**Task directions:**
Read through the data below and state how many of its lines contain the word "MNPPSCHDVAELLHRSYPLFDFTCDRQEDGRYLISLQSRYTSTPRTNVIGIHGNELRTDRQVRDLGMELICGLM", adding nothing.

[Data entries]
BEGIN

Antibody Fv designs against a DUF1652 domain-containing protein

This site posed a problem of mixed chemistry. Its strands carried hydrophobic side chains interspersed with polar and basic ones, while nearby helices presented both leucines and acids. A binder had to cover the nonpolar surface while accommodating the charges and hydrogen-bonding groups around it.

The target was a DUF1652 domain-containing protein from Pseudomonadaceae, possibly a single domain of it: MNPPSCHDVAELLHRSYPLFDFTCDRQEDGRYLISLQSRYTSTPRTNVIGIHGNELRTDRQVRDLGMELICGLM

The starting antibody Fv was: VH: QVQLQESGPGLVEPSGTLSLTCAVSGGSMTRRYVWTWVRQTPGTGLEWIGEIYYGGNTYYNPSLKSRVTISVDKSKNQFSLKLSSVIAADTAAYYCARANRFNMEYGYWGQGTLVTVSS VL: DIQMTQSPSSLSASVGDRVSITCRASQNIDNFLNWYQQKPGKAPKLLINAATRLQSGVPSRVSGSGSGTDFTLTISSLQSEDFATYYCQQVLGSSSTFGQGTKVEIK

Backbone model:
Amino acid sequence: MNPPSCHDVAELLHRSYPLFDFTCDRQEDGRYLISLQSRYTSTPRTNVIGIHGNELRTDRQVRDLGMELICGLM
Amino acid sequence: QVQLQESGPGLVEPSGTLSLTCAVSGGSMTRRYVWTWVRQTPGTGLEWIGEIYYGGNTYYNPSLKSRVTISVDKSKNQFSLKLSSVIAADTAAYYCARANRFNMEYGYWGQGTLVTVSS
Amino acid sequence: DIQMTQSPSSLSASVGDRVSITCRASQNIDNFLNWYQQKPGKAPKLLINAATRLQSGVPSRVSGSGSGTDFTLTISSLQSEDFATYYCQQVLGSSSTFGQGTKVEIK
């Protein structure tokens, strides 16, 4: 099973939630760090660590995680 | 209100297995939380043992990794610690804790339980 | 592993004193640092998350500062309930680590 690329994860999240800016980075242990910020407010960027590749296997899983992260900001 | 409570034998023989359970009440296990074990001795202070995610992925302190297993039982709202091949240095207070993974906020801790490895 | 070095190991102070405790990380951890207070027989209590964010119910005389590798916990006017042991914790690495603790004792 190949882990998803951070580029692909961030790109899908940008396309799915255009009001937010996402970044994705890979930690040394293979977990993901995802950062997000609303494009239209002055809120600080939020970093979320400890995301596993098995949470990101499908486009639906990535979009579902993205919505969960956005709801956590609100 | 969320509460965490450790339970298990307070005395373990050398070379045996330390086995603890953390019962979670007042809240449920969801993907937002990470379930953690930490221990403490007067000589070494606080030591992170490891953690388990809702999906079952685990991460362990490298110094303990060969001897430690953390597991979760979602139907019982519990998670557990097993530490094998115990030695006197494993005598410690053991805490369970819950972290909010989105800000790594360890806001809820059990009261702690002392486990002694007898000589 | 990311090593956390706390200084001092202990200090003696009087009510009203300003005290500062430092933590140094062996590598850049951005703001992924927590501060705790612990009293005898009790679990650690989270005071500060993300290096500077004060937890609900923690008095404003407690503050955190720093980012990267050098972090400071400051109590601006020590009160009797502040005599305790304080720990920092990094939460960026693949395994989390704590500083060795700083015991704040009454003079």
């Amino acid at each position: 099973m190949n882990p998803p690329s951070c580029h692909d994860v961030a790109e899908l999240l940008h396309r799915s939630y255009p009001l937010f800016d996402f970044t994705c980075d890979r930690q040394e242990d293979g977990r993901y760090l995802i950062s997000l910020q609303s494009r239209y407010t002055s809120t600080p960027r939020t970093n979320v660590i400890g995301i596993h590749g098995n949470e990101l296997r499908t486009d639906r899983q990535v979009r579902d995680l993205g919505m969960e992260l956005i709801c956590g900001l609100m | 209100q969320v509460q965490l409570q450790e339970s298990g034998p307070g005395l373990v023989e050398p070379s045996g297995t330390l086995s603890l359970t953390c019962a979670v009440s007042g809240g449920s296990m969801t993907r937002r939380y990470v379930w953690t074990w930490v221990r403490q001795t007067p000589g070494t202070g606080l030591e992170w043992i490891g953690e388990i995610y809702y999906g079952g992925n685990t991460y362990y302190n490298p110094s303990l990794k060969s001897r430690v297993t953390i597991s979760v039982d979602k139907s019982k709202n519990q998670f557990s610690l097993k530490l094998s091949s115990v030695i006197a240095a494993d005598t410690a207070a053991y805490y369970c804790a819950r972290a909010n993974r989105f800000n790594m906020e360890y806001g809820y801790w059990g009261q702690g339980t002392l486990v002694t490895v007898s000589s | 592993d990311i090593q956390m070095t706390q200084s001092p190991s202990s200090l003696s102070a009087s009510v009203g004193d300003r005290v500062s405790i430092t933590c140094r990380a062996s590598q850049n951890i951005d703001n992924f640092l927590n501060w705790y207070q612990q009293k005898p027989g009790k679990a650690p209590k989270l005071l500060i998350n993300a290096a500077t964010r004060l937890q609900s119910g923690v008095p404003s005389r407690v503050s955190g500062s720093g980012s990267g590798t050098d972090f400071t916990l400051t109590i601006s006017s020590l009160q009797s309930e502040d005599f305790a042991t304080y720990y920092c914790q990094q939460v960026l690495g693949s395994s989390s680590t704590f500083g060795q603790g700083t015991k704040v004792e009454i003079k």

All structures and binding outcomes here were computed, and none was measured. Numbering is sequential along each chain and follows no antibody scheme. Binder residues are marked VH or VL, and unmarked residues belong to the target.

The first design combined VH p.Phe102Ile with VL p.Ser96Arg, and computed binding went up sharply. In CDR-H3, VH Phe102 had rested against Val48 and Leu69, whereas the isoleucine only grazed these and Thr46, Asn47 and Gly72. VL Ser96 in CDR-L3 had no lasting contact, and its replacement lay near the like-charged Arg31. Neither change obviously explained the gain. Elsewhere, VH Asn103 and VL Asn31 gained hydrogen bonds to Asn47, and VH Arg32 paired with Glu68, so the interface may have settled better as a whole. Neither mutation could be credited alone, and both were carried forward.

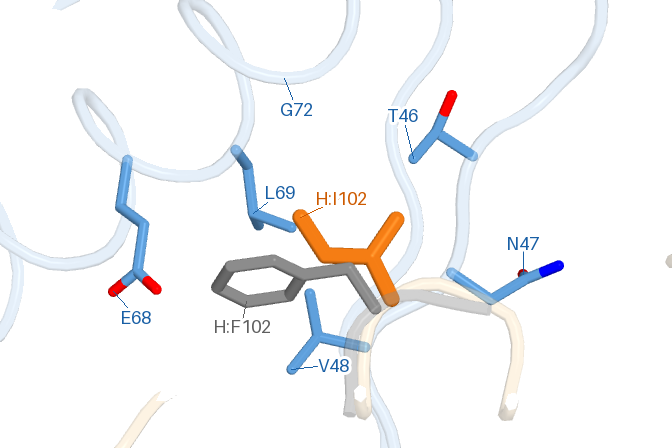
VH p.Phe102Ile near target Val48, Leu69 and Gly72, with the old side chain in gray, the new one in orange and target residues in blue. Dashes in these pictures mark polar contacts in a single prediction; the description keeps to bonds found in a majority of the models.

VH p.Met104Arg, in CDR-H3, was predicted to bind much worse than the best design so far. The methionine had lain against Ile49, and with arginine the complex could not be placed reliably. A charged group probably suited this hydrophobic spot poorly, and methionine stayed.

END

**Exercise solution:**
2